SANTA ANA, Calif. (AP) – California on Friday will start taking driver's license applications from the nation's largest population of immigrants in the country illegally.
The state Department of Motor Vehicles expects 1.4 million people will seek a license in the first three years of a program aimed at boosting road safety and making immigrants' lives easier.
For me, honestly, it is a blessing. The relief of knowing they won't take your car is a big advantage.
California officials say they can't predict how many people will line up immediately to apply, but the number of people making appointments for a license more than doubled when immigrants were allowed to sign up. Appointments are required to apply for a license except at four newly-created DMV offices.
California is one of 10 states that now provide licenses to immigrants in the country illegally.
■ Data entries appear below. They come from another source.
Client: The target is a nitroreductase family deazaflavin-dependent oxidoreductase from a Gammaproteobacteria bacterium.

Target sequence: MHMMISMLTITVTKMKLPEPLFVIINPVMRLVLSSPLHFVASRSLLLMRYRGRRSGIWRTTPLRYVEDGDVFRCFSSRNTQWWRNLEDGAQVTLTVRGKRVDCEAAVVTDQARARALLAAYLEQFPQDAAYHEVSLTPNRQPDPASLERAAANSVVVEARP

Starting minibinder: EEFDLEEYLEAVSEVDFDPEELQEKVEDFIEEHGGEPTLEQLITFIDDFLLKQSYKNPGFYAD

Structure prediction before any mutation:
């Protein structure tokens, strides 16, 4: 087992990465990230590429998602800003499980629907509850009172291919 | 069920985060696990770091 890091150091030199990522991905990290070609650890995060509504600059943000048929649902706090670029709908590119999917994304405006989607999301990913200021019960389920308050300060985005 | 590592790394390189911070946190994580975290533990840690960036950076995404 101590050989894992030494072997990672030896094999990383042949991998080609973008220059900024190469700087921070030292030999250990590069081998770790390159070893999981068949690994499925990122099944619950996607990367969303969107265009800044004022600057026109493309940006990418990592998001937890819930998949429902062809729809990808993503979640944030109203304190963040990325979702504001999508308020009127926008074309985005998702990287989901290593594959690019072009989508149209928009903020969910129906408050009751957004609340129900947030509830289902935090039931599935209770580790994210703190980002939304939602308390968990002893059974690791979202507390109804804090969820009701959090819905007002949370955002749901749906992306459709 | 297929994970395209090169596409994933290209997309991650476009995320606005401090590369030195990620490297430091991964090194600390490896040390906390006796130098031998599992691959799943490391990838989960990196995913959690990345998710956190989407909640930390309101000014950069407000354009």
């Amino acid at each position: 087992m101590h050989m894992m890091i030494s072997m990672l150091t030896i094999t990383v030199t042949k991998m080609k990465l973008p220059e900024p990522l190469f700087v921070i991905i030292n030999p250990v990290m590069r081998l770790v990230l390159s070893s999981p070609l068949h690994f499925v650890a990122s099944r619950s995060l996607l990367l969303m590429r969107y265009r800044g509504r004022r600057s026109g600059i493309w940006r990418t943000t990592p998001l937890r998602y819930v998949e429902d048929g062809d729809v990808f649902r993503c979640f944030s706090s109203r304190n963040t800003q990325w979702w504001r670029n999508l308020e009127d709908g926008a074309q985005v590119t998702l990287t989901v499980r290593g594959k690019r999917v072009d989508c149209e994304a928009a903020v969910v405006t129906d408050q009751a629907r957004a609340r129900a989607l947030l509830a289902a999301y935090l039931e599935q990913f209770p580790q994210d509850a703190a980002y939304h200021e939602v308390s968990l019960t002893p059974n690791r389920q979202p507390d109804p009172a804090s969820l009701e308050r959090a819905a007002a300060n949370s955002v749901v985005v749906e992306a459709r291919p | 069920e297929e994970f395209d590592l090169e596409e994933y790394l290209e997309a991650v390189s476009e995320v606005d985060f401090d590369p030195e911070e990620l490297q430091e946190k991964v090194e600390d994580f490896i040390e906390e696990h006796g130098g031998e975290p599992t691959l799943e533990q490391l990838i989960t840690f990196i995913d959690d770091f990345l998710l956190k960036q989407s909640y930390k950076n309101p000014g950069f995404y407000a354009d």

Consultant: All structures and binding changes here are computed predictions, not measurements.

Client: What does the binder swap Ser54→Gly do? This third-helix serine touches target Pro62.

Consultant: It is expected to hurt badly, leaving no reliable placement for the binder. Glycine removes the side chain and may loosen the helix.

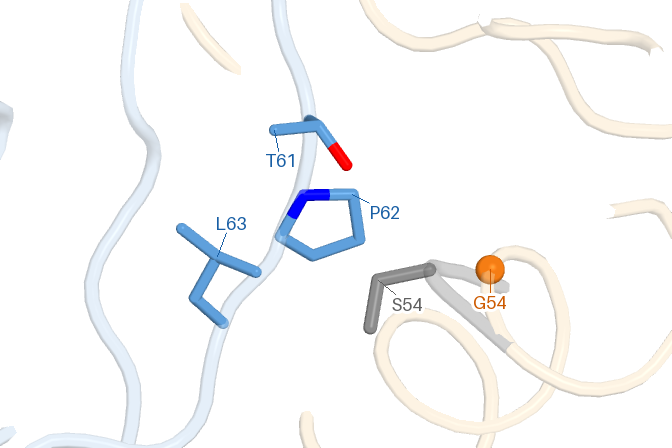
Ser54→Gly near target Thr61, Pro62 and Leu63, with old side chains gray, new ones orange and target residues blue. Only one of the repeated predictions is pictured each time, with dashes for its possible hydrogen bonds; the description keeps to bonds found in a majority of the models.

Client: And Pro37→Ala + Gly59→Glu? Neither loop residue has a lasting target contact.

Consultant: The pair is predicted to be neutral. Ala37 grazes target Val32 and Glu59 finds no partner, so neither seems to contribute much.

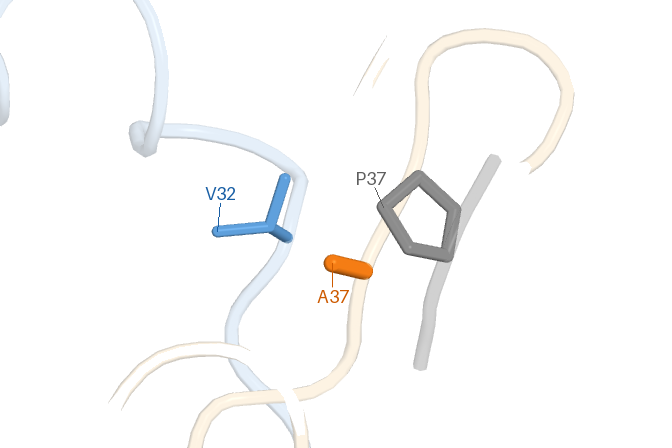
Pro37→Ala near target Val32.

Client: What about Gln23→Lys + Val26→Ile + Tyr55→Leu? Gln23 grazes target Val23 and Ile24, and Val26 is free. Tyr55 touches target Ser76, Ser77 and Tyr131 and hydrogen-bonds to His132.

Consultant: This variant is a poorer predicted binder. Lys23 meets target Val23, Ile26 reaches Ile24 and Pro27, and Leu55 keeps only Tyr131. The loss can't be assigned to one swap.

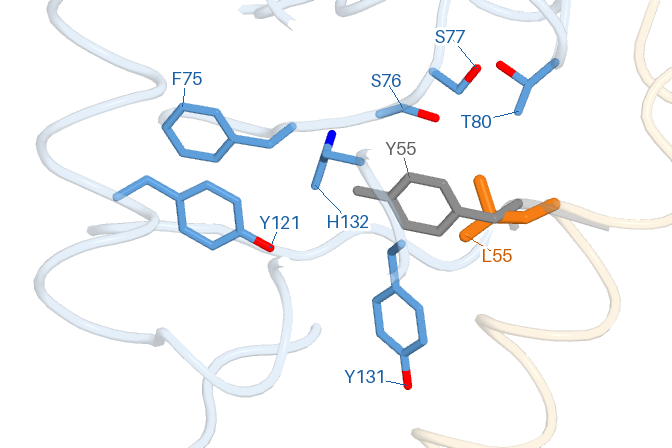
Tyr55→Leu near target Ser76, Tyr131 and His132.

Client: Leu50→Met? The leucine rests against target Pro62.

The licenses issued to immigrants without legal status will include a distinctive marking and are not considered a valid form of federal identification.
Immigrants in the country illegally have not been allowed to apply for a driver's license in California since the state began requiring proof of legal presence during the 1990s.
Immigrant advocates have cheered the licenses as a way to integrate immigrants who must drive to work and shuttle children to school. But critics have questioned state officials' ability to verify the identity of foreign applicants, citing security concerns.
Law enforcement officials say the program will improve road safety because licensed drivers must be tested and insured. A DMV study of 23 years of crash data found that unlicensed drivers were more likely to cause a fatal collision than licensed drivers.
State insurance officials hope the change will increase the number of drivers holding auto insurance, though some immigrants say they have always held insurance even though they could not get a license.
Maritza Aguirre, 30, is one of them. She used to take a two-hour bus trip to work cleaning houses in driving-dependent Southern California. Now, she drives but lacks a license and fears her car might be impounded if she is ever stopped by police.
"For me, honestly, it is a blessing," said Aguirre, who has an appointment this week to apply for a license. "The relief of knowing they won't take your car is a big advantage."
Advocates have encouraged immigrants to seek the license. But they are warning those with deportation orders or criminal records to first seek legal advice since law enforcement can access DMV data.
Applicants must submit proof of identity and state residency and pass written and road tests. Those who don't possess foreign government-issued identification on a list of approved documents can be interviewed by a DMV investigator to see if they qualify.
Starting on Friday, immigrants who pass the initial hurdles will get a driving permit. But they must return for a driving test before they can get the new licenses, which will be marked with the words "federal limits apply."